# Task prompt
A bare count is the expected answer, namely the number of lines in the records that have the word "complex".

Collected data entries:
☆ ☆ ☆ ☆ ☆ ☆ ☆

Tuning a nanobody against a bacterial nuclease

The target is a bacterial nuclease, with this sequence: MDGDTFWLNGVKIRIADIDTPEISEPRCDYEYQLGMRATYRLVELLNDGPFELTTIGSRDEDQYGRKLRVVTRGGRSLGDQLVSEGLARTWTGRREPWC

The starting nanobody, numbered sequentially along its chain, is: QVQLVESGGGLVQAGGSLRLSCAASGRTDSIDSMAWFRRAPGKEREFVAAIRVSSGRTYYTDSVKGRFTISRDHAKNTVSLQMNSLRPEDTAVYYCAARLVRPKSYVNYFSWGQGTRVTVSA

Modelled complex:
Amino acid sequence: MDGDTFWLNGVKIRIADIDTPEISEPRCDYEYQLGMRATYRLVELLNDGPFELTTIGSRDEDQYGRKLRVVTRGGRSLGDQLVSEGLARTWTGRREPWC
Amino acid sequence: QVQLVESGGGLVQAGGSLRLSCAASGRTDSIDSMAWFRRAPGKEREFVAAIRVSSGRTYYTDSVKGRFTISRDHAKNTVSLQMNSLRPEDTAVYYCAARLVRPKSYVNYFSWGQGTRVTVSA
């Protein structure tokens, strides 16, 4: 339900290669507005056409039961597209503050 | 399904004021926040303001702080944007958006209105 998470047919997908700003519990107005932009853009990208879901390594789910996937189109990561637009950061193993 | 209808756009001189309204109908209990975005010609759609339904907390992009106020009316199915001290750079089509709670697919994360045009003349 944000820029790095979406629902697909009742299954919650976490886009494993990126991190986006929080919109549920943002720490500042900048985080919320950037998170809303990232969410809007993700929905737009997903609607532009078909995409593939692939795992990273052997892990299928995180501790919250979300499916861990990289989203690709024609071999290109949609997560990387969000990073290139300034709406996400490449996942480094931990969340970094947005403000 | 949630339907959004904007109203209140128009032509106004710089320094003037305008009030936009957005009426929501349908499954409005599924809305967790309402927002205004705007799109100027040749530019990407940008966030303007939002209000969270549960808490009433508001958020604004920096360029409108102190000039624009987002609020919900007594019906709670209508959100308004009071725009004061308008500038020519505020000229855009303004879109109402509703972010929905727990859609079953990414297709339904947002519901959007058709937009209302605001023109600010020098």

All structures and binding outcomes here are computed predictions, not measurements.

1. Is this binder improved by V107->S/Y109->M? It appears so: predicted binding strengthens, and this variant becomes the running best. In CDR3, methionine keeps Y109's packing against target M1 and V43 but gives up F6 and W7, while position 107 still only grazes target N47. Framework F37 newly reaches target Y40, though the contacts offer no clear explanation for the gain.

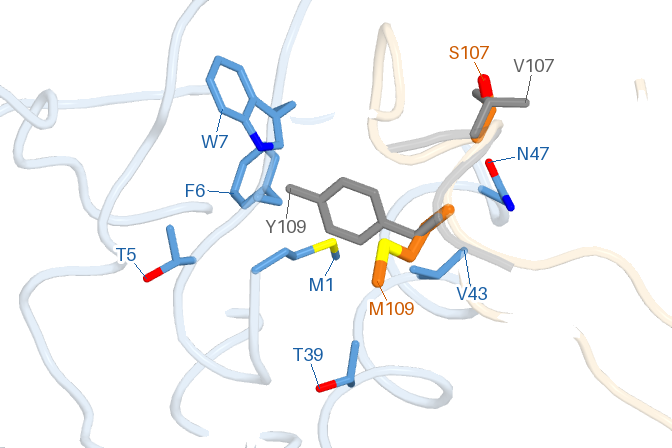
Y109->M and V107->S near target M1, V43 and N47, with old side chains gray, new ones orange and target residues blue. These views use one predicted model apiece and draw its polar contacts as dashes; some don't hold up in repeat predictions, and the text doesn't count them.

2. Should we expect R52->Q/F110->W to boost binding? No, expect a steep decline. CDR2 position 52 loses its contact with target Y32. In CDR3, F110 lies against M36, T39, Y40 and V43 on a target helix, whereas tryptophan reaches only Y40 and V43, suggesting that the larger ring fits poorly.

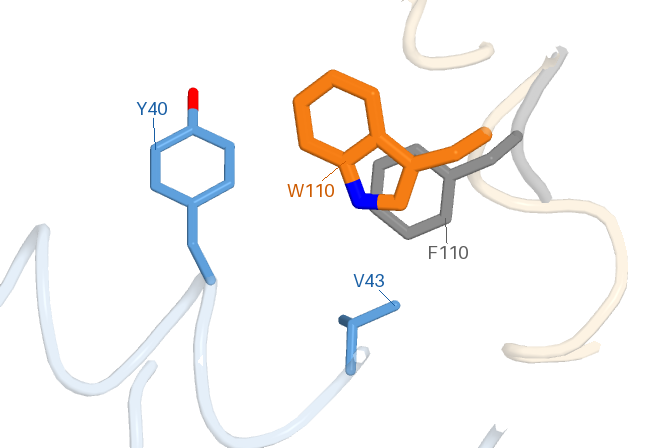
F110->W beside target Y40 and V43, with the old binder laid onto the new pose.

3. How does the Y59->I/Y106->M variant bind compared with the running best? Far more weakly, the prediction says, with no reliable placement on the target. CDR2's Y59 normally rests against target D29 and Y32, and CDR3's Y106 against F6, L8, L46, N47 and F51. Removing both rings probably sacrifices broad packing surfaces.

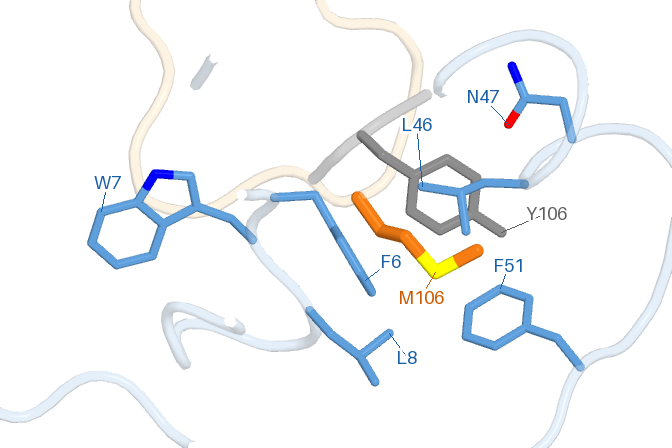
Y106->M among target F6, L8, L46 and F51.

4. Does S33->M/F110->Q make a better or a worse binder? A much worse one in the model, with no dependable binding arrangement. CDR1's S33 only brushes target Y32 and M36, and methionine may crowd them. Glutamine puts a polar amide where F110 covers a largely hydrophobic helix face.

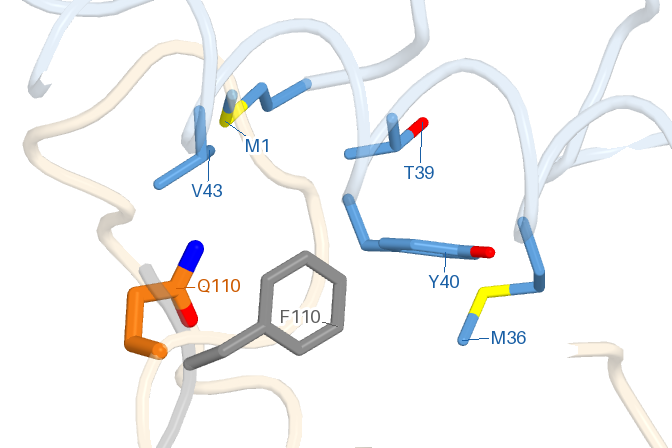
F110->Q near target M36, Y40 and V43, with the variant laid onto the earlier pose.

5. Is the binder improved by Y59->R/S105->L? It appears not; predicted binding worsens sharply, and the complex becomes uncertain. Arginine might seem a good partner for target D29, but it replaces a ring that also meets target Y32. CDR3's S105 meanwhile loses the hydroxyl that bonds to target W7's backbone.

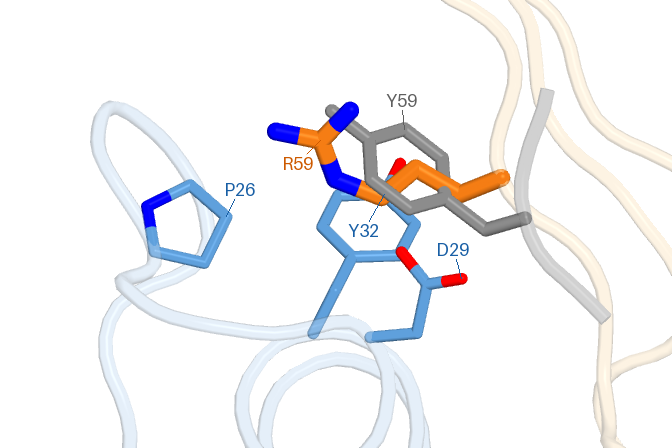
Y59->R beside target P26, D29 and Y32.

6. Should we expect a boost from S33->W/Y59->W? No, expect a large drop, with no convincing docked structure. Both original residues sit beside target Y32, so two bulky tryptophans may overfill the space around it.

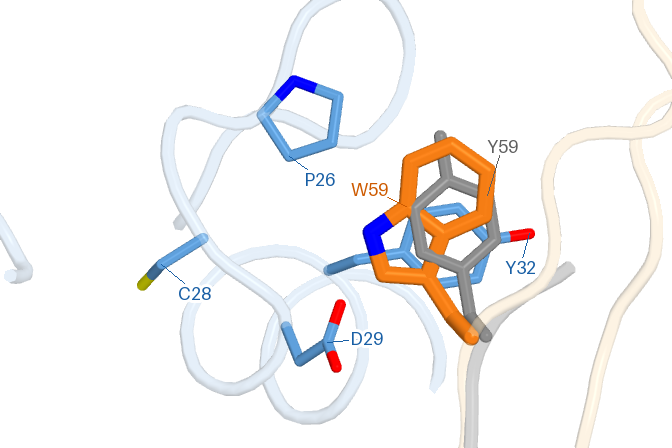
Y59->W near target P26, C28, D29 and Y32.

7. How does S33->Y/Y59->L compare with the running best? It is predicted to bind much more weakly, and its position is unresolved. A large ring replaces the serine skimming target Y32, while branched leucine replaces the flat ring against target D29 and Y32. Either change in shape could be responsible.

☆ ☆ ☆ ☆ ☆ ☆ ☆

# Exercise result
2